::: THE INPUT

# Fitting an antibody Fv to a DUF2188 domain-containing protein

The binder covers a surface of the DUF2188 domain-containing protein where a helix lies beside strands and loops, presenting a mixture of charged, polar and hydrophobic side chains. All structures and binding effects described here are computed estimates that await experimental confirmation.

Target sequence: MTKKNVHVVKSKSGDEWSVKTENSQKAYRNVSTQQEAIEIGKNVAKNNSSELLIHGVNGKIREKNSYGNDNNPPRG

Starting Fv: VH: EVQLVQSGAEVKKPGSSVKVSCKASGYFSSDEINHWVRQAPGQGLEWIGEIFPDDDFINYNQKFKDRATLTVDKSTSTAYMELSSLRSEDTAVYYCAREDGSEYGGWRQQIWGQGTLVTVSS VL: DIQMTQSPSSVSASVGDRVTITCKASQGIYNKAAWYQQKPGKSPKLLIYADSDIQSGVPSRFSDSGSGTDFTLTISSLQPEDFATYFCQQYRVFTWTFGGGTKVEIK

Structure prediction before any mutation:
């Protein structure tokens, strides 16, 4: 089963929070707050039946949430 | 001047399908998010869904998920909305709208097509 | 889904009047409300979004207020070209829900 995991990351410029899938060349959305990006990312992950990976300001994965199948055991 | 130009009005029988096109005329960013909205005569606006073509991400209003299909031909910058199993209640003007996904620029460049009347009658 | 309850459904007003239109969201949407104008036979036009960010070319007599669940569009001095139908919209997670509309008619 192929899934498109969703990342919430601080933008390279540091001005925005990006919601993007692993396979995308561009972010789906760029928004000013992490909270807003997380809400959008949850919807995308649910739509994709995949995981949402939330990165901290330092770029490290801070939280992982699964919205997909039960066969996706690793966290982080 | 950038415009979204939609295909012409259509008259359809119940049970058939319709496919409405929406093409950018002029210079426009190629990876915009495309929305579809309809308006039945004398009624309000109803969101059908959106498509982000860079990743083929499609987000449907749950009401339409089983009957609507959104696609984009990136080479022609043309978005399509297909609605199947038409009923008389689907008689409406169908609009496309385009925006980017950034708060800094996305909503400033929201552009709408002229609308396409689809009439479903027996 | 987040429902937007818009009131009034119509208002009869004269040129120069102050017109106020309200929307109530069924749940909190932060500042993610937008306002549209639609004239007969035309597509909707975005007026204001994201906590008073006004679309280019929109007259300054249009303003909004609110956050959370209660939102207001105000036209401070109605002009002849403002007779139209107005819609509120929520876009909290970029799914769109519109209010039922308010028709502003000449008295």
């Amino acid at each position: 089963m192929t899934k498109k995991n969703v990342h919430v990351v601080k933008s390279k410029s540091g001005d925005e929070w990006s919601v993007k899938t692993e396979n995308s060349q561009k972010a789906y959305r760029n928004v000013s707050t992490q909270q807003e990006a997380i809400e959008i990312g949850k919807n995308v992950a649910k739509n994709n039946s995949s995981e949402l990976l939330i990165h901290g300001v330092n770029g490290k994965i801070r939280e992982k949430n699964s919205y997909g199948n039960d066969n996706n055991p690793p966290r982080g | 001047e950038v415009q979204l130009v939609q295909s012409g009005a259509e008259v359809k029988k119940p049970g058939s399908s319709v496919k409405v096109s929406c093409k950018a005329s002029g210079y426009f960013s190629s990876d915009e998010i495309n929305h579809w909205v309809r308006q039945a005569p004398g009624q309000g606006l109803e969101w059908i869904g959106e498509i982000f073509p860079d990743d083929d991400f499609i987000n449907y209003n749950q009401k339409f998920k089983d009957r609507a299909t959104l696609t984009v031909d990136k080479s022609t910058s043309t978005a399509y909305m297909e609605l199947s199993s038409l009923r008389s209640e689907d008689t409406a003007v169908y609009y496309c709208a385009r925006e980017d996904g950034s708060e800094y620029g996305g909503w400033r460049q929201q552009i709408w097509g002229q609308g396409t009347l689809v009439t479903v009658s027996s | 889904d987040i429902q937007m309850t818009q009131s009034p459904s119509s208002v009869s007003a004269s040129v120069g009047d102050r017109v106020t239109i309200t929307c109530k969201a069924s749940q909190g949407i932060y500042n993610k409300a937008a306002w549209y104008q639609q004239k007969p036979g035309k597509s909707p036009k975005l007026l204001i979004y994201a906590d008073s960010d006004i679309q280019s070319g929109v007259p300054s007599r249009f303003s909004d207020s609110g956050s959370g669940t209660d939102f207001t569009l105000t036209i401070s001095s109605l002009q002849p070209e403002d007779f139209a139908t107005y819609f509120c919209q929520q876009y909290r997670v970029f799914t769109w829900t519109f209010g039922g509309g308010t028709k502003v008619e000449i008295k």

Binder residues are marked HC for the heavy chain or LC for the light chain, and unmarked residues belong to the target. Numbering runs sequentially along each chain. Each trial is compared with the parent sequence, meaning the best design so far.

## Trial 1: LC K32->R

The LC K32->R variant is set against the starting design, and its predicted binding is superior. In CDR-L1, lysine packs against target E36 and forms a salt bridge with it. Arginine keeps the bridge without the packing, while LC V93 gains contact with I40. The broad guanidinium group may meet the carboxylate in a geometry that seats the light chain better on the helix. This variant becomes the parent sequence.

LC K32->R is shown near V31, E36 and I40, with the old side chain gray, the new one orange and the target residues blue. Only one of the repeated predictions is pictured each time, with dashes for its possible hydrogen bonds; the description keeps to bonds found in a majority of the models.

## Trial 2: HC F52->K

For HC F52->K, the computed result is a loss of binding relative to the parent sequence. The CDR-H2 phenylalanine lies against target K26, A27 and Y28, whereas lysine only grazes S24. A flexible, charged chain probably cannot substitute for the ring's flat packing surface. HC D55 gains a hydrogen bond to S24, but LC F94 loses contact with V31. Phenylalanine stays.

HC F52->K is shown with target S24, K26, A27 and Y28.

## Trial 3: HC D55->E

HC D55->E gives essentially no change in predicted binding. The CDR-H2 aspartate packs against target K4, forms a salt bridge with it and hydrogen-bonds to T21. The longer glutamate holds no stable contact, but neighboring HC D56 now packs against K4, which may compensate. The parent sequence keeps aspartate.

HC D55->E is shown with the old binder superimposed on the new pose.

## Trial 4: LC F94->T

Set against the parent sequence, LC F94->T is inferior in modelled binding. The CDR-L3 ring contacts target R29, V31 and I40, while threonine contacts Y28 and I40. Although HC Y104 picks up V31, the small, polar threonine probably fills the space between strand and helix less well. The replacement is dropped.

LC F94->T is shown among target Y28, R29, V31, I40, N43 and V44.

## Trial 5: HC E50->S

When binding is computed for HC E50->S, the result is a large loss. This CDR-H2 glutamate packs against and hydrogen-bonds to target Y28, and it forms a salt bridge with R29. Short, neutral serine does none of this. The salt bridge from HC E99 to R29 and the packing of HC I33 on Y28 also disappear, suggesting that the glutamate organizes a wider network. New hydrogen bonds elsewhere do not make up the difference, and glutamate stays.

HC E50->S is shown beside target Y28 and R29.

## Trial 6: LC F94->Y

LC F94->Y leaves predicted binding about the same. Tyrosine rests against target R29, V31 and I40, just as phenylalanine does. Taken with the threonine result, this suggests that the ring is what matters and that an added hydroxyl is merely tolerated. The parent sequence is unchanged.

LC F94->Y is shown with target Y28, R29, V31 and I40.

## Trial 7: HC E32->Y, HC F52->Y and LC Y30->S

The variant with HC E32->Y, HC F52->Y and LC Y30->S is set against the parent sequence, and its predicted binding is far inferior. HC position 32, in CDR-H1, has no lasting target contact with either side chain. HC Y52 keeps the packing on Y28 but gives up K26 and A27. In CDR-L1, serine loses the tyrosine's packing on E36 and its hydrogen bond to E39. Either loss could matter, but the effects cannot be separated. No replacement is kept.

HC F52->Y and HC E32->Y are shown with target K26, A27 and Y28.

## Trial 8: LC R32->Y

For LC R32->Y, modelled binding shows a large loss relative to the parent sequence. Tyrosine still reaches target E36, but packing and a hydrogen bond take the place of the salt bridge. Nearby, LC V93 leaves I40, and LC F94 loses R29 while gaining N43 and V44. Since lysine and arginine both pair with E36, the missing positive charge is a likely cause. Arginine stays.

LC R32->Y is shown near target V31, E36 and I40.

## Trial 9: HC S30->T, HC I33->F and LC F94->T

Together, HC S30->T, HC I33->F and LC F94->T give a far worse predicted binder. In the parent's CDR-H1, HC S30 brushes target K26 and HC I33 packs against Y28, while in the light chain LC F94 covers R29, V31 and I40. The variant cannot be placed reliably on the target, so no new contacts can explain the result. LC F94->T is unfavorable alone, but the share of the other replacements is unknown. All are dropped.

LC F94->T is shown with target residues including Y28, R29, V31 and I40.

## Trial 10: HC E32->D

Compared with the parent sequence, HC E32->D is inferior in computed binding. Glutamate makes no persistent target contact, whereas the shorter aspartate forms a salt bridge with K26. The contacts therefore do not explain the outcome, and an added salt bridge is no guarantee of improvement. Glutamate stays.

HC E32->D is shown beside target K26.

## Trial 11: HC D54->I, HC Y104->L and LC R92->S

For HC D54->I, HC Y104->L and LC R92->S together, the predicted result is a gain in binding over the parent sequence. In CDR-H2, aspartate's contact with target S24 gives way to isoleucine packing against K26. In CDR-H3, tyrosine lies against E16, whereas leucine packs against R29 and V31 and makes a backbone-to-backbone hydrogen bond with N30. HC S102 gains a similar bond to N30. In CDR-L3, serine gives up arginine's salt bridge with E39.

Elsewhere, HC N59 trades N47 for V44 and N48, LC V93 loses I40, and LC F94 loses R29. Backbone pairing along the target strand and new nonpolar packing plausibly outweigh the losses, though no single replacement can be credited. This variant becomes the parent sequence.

::::::

__TASK STATEMENT__. Your task is to reproduce the entries exactly, starting at the first line and ending with the line containing "Structure prediction before".

__EXERCISE SOLUTION__.
# Fitting an antibody Fv to a DUF2188 domain-containing protein

The binder covers a surface of the DUF2188 domain-containing protein where a helix lies beside strands and loops, presenting a mixture of charged, polar and hydrophobic side chains. All structures and binding effects described here are computed estimates that await experimental confirmation.

Target sequence: MTKKNVHVVKSKSGDEWSVKTENSQKAYRNVSTQQEAIEIGKNVAKNNSSELLIHGVNGKIREKNSYGNDNNPPRG

Starting Fv: VH: EVQLVQSGAEVKKPGSSVKVSCKASGYFSSDEINHWVRQAPGQGLEWIGEIFPDDDFINYNQKFKDRATLTVDKSTSTAYMELSSLRSEDTAVYYCAREDGSEYGGWRQQIWGQGTLVTVSS VL: DIQMTQSPSSVSASVGDRVTITCKASQGIYNKAAWYQQKPGKSPKLLIYADSDIQSGVPSRFSDSGSGTDFTLTISSLQPEDFATYFCQQYRVFTWTFGGGTKVEIK

Structure prediction before any mutation:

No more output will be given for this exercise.